第二百二十九章 李家锁王(1/2)
车还未拐进大街的时候,前面就噼里啪啦地响起一阵鞭炮声。
田七一手握着方向盘,一手递给我一串鞭炮说:“挂在反光镜上放一串,这是一万响的‘落地红’,专门用来除晦的一种。”
我打开副驾驶室的玻璃,将鞭炮挂在反光镜上点燃,噼里啪啦地炸成一片,空中飞舞着红艳艳的纸屑,显得挺醒目的。
大老远就看到京宝斋门前摆着一流案喜,上面都铺着一层红布,进进出出都是一些端菜端酒的人,看着场面不下百十桌,陆陆续续赶来吃饭的街临四舍都拱手向海爷道喜。
我心里想,海爷这回大摆宴席不知道又玩了个什么名堂,一个月好几回流水席,虽说整条街都是干这个,心知肚明这是除晦,但明面上没有个站住脚的理由,恐怕不妥。
车停在门口,我们一行人搬着行李走进京宝斋。大厅有几个头上缠着红布的大汉挡住我们的去路,他们手中托着一个盘子,里面放着一个装满鸡血的杯子,这些大汉用一根黄色的毛毛蘸着鸡血,点在我们的脑门上,每点一下就开口大喝一声,声若洪钟,要是胆小的人还真能被吓坏了。
这道除晦仪式是我第一次亲临感受,心中有一股说不出的难受劲,当着众人又不好意思说,只能忍耐着挺过去。
点完鸡血,海爷拉着一根红线,将我们几个人围在起来,手里举着一个铃铛,绕着红线每走一步就摇一下铃铛,海爷也挺有意思了的,时不时地断喝一嗓子,拿着铜铃向我们指指点点。

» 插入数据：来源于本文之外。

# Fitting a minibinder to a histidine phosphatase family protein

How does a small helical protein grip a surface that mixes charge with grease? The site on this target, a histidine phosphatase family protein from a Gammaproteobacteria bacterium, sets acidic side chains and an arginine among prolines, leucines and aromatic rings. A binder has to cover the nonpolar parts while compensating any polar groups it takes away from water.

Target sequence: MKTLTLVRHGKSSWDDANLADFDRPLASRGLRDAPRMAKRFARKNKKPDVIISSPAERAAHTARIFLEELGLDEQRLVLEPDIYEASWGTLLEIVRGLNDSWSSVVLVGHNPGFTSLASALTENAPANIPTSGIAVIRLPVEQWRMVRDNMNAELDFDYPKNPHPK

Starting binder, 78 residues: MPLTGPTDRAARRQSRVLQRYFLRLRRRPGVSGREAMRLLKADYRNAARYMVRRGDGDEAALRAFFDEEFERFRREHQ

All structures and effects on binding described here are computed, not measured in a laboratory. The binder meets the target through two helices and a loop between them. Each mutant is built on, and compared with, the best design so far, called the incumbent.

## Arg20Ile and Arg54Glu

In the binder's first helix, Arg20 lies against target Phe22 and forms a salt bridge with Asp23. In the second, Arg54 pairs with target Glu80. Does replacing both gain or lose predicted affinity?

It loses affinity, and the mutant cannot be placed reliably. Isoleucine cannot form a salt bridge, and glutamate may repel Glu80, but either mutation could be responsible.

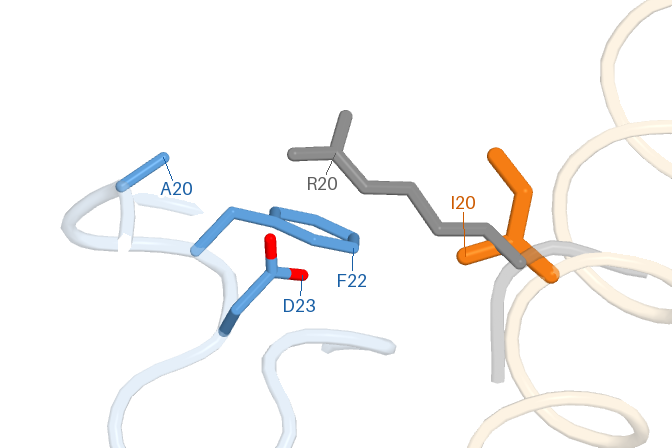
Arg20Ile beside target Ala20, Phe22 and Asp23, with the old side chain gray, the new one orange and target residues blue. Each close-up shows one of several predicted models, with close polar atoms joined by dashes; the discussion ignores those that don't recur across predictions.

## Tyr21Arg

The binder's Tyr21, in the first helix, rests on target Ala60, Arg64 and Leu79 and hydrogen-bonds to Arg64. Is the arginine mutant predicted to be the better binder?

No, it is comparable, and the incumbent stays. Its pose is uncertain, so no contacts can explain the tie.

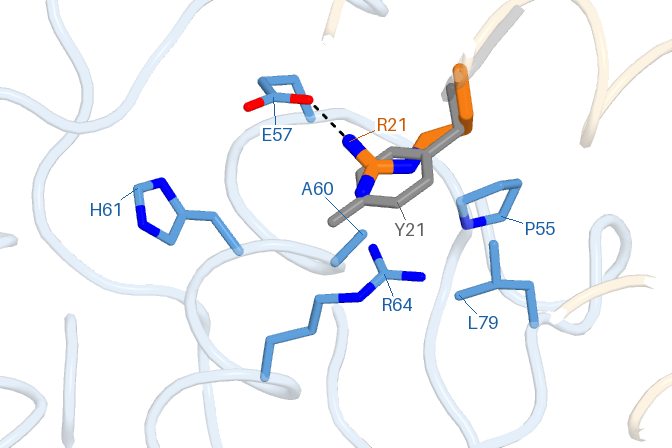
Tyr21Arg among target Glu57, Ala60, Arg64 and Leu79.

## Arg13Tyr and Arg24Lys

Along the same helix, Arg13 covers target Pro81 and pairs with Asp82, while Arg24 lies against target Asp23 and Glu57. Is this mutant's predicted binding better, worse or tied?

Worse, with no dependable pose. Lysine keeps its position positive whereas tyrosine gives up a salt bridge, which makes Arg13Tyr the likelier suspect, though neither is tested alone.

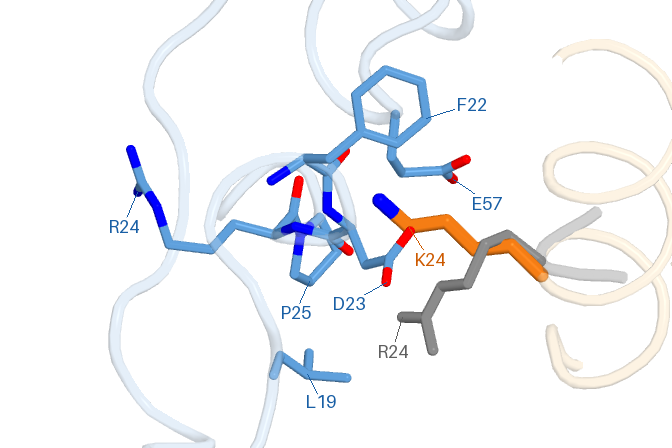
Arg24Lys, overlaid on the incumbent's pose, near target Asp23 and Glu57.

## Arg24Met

田七虽然没有跟我们去哀牢山,或许跟我们接触的原因,这次也在除晦的人员当中。
我低头问她说:“我看点鸡血的黄毛毛挺熟悉的,是什么毛?”
田七压着喉咙小声说:“黄鼠狼的毛毛捻成的,黄鼠狼是半仙,能镇住那些刚出土的鬼气。”
我又问道:“那根红线也不是普通的线吧?”
田七看了我一眼说:“反正你是京宝斋的掌门,这些事你早晚要知道的,我索性一次性告诉你吧。这根红线是穿山甲的筋,据说能捆住鬼气不到处乱走乱窜。”
我张嘴还要问,田七说:“要问我爹手中的铜铃吧?这可不是道士的法器,它有个名字叫‘破魂铃’,好人的魂魄一点是没有,要是阴气重的鬼气可就受不了了,红线捆住它,再被破魂铃一震,顷刻间就是魂飞魄散。”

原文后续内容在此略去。